What this task involves: Leaving the pictures aside, transcribe the data below exactly.

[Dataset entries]
□ □ □

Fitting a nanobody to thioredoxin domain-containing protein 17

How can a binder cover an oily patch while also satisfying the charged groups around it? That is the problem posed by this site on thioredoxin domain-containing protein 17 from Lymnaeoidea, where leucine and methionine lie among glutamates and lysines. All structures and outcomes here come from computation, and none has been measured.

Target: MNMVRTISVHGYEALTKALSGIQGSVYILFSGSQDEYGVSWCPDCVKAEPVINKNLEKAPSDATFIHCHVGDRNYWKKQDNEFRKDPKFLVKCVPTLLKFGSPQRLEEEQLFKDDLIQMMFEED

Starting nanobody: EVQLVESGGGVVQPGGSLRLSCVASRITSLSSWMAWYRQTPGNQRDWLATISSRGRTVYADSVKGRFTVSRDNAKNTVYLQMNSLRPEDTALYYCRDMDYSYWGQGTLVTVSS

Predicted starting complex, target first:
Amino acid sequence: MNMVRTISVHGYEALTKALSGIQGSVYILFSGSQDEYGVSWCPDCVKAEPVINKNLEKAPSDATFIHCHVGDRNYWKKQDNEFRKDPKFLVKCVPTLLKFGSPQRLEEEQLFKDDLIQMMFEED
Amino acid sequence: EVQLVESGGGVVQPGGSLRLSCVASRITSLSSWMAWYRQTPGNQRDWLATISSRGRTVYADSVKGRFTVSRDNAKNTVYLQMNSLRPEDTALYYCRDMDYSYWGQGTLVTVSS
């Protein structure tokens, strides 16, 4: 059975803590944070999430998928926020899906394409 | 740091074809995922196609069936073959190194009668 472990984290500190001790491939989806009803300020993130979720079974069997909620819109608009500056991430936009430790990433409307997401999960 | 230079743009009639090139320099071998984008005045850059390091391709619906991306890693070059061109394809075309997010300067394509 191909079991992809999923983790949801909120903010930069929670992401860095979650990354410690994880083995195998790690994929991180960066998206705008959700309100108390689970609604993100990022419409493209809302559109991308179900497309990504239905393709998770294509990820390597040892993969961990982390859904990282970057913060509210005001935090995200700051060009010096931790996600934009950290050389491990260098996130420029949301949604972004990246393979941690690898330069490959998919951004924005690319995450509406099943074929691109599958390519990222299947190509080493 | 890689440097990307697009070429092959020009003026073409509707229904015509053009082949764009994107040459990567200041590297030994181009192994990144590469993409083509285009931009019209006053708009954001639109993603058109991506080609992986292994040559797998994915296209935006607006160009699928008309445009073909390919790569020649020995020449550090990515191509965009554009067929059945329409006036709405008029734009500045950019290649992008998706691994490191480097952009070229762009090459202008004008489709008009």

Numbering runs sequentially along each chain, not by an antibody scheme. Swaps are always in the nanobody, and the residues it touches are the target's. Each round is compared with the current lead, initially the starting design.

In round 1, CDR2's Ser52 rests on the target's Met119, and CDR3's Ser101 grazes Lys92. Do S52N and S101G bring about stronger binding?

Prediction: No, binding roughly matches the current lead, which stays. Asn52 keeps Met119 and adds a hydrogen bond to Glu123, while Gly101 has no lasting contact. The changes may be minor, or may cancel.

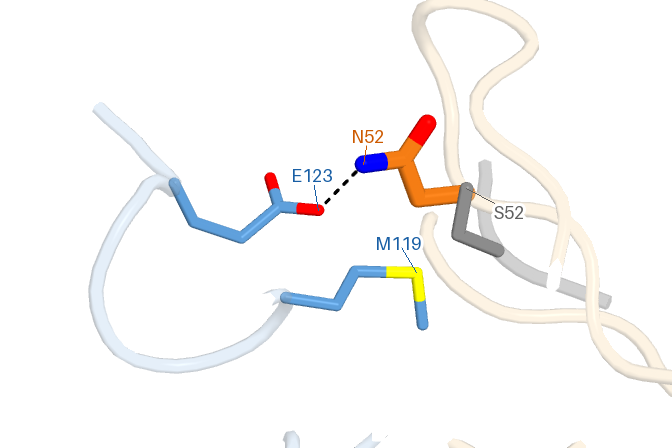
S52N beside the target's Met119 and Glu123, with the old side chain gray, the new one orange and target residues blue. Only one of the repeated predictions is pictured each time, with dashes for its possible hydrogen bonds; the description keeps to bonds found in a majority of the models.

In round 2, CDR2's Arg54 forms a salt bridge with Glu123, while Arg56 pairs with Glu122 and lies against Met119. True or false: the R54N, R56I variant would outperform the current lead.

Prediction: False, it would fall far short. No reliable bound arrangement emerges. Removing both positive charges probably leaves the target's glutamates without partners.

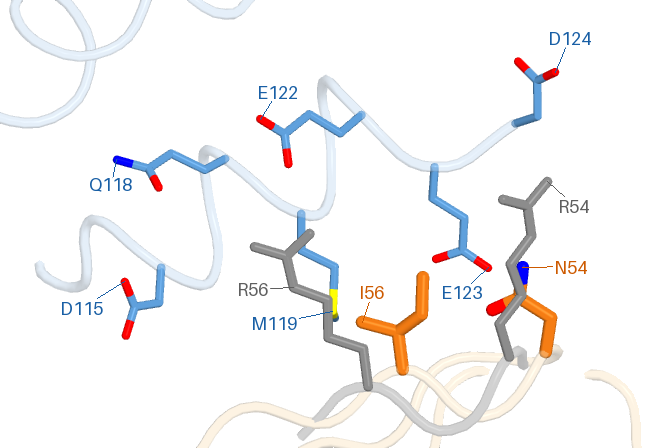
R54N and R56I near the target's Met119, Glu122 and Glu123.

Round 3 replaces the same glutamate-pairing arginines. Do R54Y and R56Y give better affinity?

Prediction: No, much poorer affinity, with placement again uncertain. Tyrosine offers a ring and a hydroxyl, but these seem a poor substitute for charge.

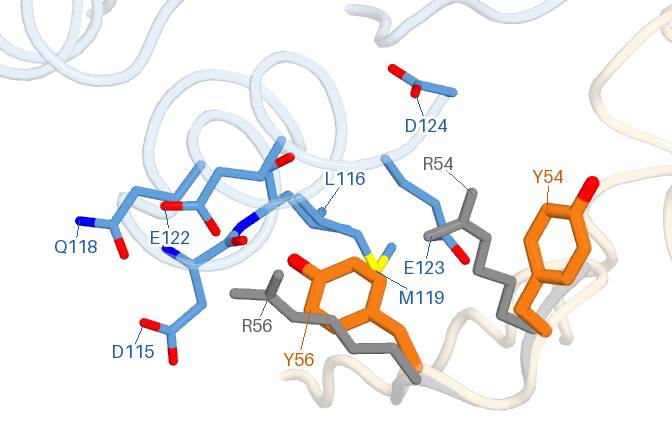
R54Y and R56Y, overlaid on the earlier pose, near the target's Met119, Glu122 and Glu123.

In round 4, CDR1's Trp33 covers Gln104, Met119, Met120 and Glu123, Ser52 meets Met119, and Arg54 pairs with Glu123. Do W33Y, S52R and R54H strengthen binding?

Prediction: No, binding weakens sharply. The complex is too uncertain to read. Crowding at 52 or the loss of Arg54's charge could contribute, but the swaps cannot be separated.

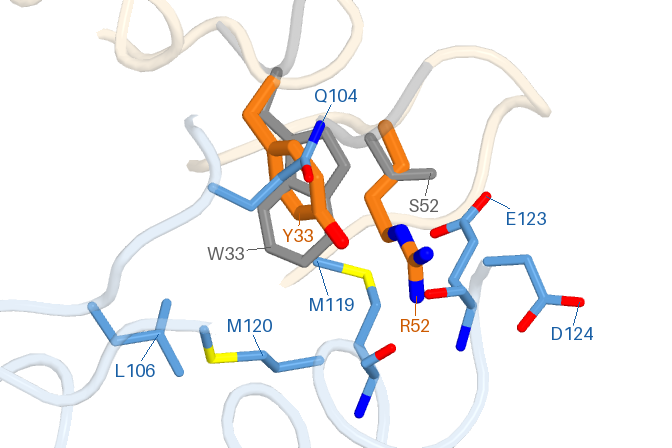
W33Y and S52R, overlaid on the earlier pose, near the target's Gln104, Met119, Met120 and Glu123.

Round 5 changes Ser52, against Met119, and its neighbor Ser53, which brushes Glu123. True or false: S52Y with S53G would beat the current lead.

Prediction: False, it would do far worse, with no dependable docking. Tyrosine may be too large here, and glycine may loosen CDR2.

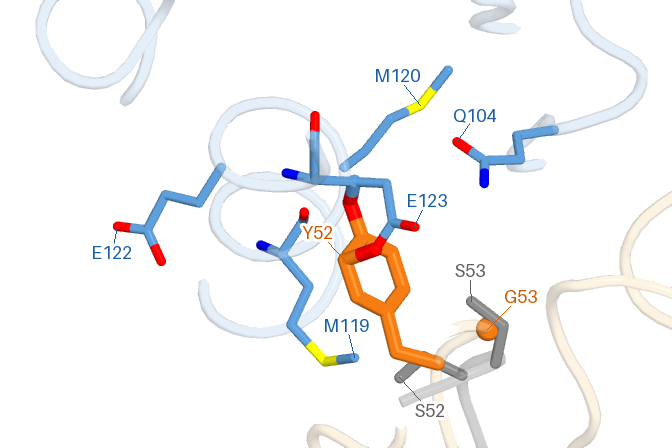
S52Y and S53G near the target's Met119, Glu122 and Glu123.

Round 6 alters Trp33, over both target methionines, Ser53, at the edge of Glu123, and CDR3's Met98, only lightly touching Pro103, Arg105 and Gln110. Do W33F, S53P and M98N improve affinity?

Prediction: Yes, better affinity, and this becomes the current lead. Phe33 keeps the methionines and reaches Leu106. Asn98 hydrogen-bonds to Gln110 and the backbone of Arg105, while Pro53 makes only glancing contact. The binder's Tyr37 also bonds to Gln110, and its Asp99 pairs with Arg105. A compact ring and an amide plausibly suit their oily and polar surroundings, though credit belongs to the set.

□ □ □

Answer:
Fitting a nanobody to thioredoxin domain-containing protein 17

How can a binder cover an oily patch while also satisfying the charged groups around it? That is the problem posed by this site on thioredoxin domain-containing protein 17 from Lymnaeoidea, where leucine and methionine lie among glutamates and lysines. All structures and outcomes here come from computation, and none has been measured.

Target: MNMVRTISVHGYEALTKALSGIQGSVYILFSGSQDEYGVSWCPDCVKAEPVINKNLEKAPSDATFIHCHVGDRNYWKKQDNEFRKDPKFLVKCVPTLLKFGSPQRLEEEQLFKDDLIQMMFEED

Starting nanobody: EVQLVESGGGVVQPGGSLRLSCVASRITSLSSWMAWYRQTPGNQRDWLATISSRGRTVYADSVKGRFTVSRDNAKNTVYLQMNSLRPEDTALYYCRDMDYSYWGQGTLVTVSS

Predicted starting complex, target first:
Amino acid sequence: MNMVRTISVHGYEALTKALSGIQGSVYILFSGSQDEYGVSWCPDCVKAEPVINKNLEKAPSDATFIHCHVGDRNYWKKQDNEFRKDPKFLVKCVPTLLKFGSPQRLEEEQLFKDDLIQMMFEED
Amino acid sequence: EVQLVESGGGVVQPGGSLRLSCVASRITSLSSWMAWYRQTPGNQRDWLATISSRGRTVYADSVKGRFTVSRDNAKNTVYLQMNSLRPEDTALYYCRDMDYSYWGQGTLVTVSS
């Protein structure tokens, strides 16, 4: 059975803590944070999430998928926020899906394409 | 740091074809995922196609069936073959190194009668 472990984290500190001790491939989806009803300020993130979720079974069997909620819109608009500056991430936009430790990433409307997401999960 | 230079743009009639090139320099071998984008005045850059390091391709619906991306890693070059061109394809075309997010300067394509 191909079991992809999923983790949801909120903010930069929670992401860095979650990354410690994880083995195998790690994929991180960066998206705008959700309100108390689970609604993100990022419409493209809302559109991308179900497309990504239905393709998770294509990820390597040892993969961990982390859904990282970057913060509210005001935090995200700051060009010096931790996600934009950290050389491990260098996130420029949301949604972004990246393979941690690898330069490959998919951004924005690319995450509406099943074929691109599958390519990222299947190509080493 | 890689440097990307697009070429092959020009003026073409509707229904015509053009082949764009994107040459990567200041590297030994181009192994990144590469993409083509285009931009019209006053708009954001639109993603058109991506080609992986292994040559797998994915296209935006607006160009699928008309445009073909390919790569020649020995020449550090990515191509965009554009067929059945329409006036709405008029734009500045950019290649992008998706691994490191480097952009070229762009090459202008004008489709008009």

Numbering runs sequentially along each chain, not by an antibody scheme. Swaps are always in the nanobody, and the residues it touches are the target's. Each round is compared with the current lead, initially the starting design.

In round 1, CDR2's Ser52 rests on the target's Met119, and CDR3's Ser101 grazes Lys92. Do S52N and S101G bring about stronger binding?

Prediction: No, binding roughly matches the current lead, which stays. Asn52 keeps Met119 and adds a hydrogen bond to Glu123, while Gly101 has no lasting contact. The changes may be minor, or may cancel.

S52N beside the target's Met119 and Glu123, with the old side chain gray, the new one orange and target residues blue. Only one of the repeated predictions is pictured each time, with dashes for its possible hydrogen bonds; the description keeps to bonds found in a majority of the models.

In round 2, CDR2's Arg54 forms a salt bridge with Glu123, while Arg56 pairs with Glu122 and lies against Met119. True or false: the R54N, R56I variant would outperform the current lead.

Prediction: False, it would fall far short. No reliable bound arrangement emerges. Removing both positive charges probably leaves the target's glutamates without partners.

R54N and R56I near the target's Met119, Glu122 and Glu123.

Round 3 replaces the same glutamate-pairing arginines. Do R54Y and R56Y give better affinity?

Prediction: No, much poorer affinity, with placement again uncertain. Tyrosine offers a ring and a hydroxyl, but these seem a poor substitute for charge.

R54Y and R56Y, overlaid on the earlier pose, near the target's Met119, Glu122 and Glu123.

In round 4, CDR1's Trp33 covers Gln104, Met119, Met120 and Glu123, Ser52 meets Met119, and Arg54 pairs with Glu123. Do W33Y, S52R and R54H strengthen binding?

Prediction: No, binding weakens sharply. The complex is too uncertain to read. Crowding at 52 or the loss of Arg54's charge could contribute, but the swaps cannot be separated.

W33Y and S52R, overlaid on the earlier pose, near the target's Gln104, Met119, Met120 and Glu123.

Round 5 changes Ser52, against Met119, and its neighbor Ser53, which brushes Glu123. True or false: S52Y with S53G would beat the current lead.

Prediction: False, it would do far worse, with no dependable docking. Tyrosine may be too large here, and glycine may loosen CDR2.

S52Y and S53G near the target's Met119, Glu122 and Glu123.

Round 6 alters Trp33, over both target methionines, Ser53, at the edge of Glu123, and CDR3's Met98, only lightly touching Pro103, Arg105 and Gln110. Do W33F, S53P and M98N improve affinity?

Prediction: Yes, better affinity, and this becomes the current lead. Phe33 keeps the methionines and reaches Leu106. Asn98 hydrogen-bonds to Gln110 and the backbone of Arg105, while Pro53 makes only glancing contact. The binder's Tyr37 also bonds to Gln110, and its Asp99 pairs with Arg105. A compact ring and an amide plausibly suit their oily and polar surroundings, though credit belongs to the set.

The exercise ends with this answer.